Pink is best, but green will do just as well. Both colours represent citizenship for Myanmar's minority Muslim Rohingya.
A camp for the displaced, housing some 3,000 residents in Myebon town in Rakhine state, has been chosen for a pilot project that offers citizenship, only if they meet certain conditions.
More than 1,000 have applied for the identity cards. If they can prove they were born in Myanmar before 1982 and, depending on how many generations of ancestors they can prove lived in what is now Myanmar, they will get either a pink card, the colour denoting full citizenship, or a green one, for naturalised citizens. The latter category gives them freedom to move around the country, but comes with restricted political rights and can be revoked.
But there is one overriding condition to citizenship: the Rohingya must not identify themselves as "Rohingya". Register as "Bengali", the government tells them, and your cases will be reviewed.
The story of the Rohingya is of a people trapped in the politically correct box of their own identity.
The mess that Myanmar's quasi-civilian government, still in a fragile transition to democracy after decades of iron-fisted military rule, has inherited is just one of the end-results of centuries of land and sea migrations, and the setting of post-colonial political boundaries. The Rohingya are, broadly speaking, ethnically South Asian, from the Chittagong region of Bangladesh.
In Rakhine state today, there are three main Muslim communities - indigenous Kaman, Rakhine Muslims whose ancestors have been there for several generations, and historically more recent settlers who began to assume and emphasise their Rohingya identity in the 1940s.
After Myanmar became independent in 1948, its democratic government accepted the Rohingya, of which there are more than one million in Rakhine state.
When the army took over in the 1960s, it superimposed a brand of Islamophobia on the already complex history and politics of Rakhine state, and the Rohingya were left out of the national idea of Myanmar.
That, ironically, drove them to cling even more tightly to their Rohingya identity, which they later converted into a legal claim to put them on par with the country's 135 recognised ethnic minorities.

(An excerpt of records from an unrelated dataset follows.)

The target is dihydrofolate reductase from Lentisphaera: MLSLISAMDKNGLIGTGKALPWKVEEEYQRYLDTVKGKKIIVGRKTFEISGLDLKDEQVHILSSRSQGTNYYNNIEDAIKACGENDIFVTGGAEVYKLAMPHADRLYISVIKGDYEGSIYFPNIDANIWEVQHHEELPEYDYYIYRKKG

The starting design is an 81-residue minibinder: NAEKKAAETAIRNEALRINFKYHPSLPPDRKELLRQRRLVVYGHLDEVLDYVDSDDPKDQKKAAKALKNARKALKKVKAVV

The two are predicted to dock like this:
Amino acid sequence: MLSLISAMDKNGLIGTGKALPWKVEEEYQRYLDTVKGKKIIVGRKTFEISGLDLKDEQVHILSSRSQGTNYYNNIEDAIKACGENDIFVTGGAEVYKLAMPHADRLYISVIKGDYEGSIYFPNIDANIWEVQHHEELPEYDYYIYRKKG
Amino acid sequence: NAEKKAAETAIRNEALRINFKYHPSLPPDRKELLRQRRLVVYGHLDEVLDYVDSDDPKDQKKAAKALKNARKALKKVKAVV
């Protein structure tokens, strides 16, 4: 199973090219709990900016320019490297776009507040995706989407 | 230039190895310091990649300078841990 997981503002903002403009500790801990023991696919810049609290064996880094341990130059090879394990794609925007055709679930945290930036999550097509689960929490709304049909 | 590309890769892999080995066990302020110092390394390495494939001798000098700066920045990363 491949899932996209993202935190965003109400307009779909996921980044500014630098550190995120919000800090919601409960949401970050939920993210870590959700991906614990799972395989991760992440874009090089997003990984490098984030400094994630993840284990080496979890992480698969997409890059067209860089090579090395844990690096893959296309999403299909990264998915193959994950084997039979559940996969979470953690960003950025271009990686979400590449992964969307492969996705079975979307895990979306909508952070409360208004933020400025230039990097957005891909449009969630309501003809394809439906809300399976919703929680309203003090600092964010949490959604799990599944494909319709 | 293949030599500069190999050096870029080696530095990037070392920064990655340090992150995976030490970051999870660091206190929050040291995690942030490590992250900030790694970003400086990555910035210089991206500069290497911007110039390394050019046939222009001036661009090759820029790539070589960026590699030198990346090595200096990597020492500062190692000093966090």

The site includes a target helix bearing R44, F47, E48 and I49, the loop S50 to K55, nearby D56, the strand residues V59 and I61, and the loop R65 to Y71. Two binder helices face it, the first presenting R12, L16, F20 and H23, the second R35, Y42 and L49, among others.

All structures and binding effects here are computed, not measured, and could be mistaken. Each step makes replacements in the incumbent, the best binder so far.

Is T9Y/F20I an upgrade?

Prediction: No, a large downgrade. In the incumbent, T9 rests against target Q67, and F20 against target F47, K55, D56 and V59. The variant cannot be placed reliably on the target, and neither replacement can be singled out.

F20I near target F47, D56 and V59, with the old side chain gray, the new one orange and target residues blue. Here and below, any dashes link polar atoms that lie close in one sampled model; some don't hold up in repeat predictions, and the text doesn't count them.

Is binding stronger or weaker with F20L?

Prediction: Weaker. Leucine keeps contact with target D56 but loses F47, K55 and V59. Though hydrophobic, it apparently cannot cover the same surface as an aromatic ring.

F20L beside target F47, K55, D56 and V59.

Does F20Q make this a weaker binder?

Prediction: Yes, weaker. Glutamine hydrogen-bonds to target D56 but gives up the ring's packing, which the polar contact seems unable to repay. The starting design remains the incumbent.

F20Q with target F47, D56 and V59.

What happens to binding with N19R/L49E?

Ms Chris Lewa of the advocacy group Arakan Project said: "Of course (the name Rohingya) is blocking the dialogue. But they insist on it so much because there is nowhere else to go."
Rohingya activist groups abroad have put the identity issue front and centre. But this clashes with the nationalism of the over three million Rakhine Buddhists who are the majority in the state.
Like the Rohingya, Rakhine Buddhists have their own sense of victimhood. In 1784, their Rakhine kingdom was defeated by the Burmans or "Bamars".
The Rakhine Buddhists feel squeezed between the majority Burmans to the east, and Muslim- majority Bangladesh to the west. They also feel left out of international humanitarian aid, which goes mainly to the Rohingya.
The issue has also to be seen in the context of right-wing Buddhist nationalism in Myanmar and Sri Lanka. Right-wing radicals in both countries cite a so-called "existential crisis in Buddhism" and identify Islam as a threat.
There are undeniably also deep-seated cultural prejudices and even racism in the mix.
In 2009, a Myanmar diplomat in Hong Kong shocked the diplomatic community when he called "dark brown" Rohingya "ugly as ogres" in an e-mail.
Multiple layers of prejudice are at work, and the narratives have been hijacked by radicals on both sides. "The problems faced by Rakhine state are rooted in decades of armed violence, authoritarian rule and state-society conflict," says an International Crisis Group report released this week.
This political reality means the central government has to tread carefully.
Last month at the Myebon camp, citizenship cards were given to 209 people, including 40 Rohingya.
For the Rohingya, the only thing standing in the way of their becoming a Myanmar citizen is the term "Rohingya". And the government, dealing on the one hand with radical Rakhine Buddhists and with right-wing Burman Buddhists on the other, has made it clear it will not budge from its position.
Yet not all Rohingya insist on the label, especially those in the southern part of the state. And the central government is plodding on with the verification process.
Speaking on the phone to The Straits Times from New York, Mr Vijay Nambiar, the UN Secretary- General's special envoy to Myanmar, said: "The minister of population, Mr Khin Yi, has mentioned publicly to various people, to the international community and the US, that there is no reason to believe that most of the 1.2 to 1.3 million 'Bengalis' in that region are there illegally."
Even those who get the treasured IDs face grave uncertainties. For one thing, citizenship does not guarantee an end to discrimination. Some Rohingya fear that allowing themselves to be tagged "Bengali" could lead to their being regarded as foreigners and deported.
Still, the Myebon exercise offers a glimmer of hope for a group of people whose only other choice is permanent incarceration in squalid camps.
One Muslim woman in the Myebon camp told The Irrawaddy news magazine recently: "We need to agree to whatever they recognise us as, because we have two children… We have to worry for them."
The Myebon experiment shows that some are willing to sacrifice their political identity - and grasp at the straw of hope.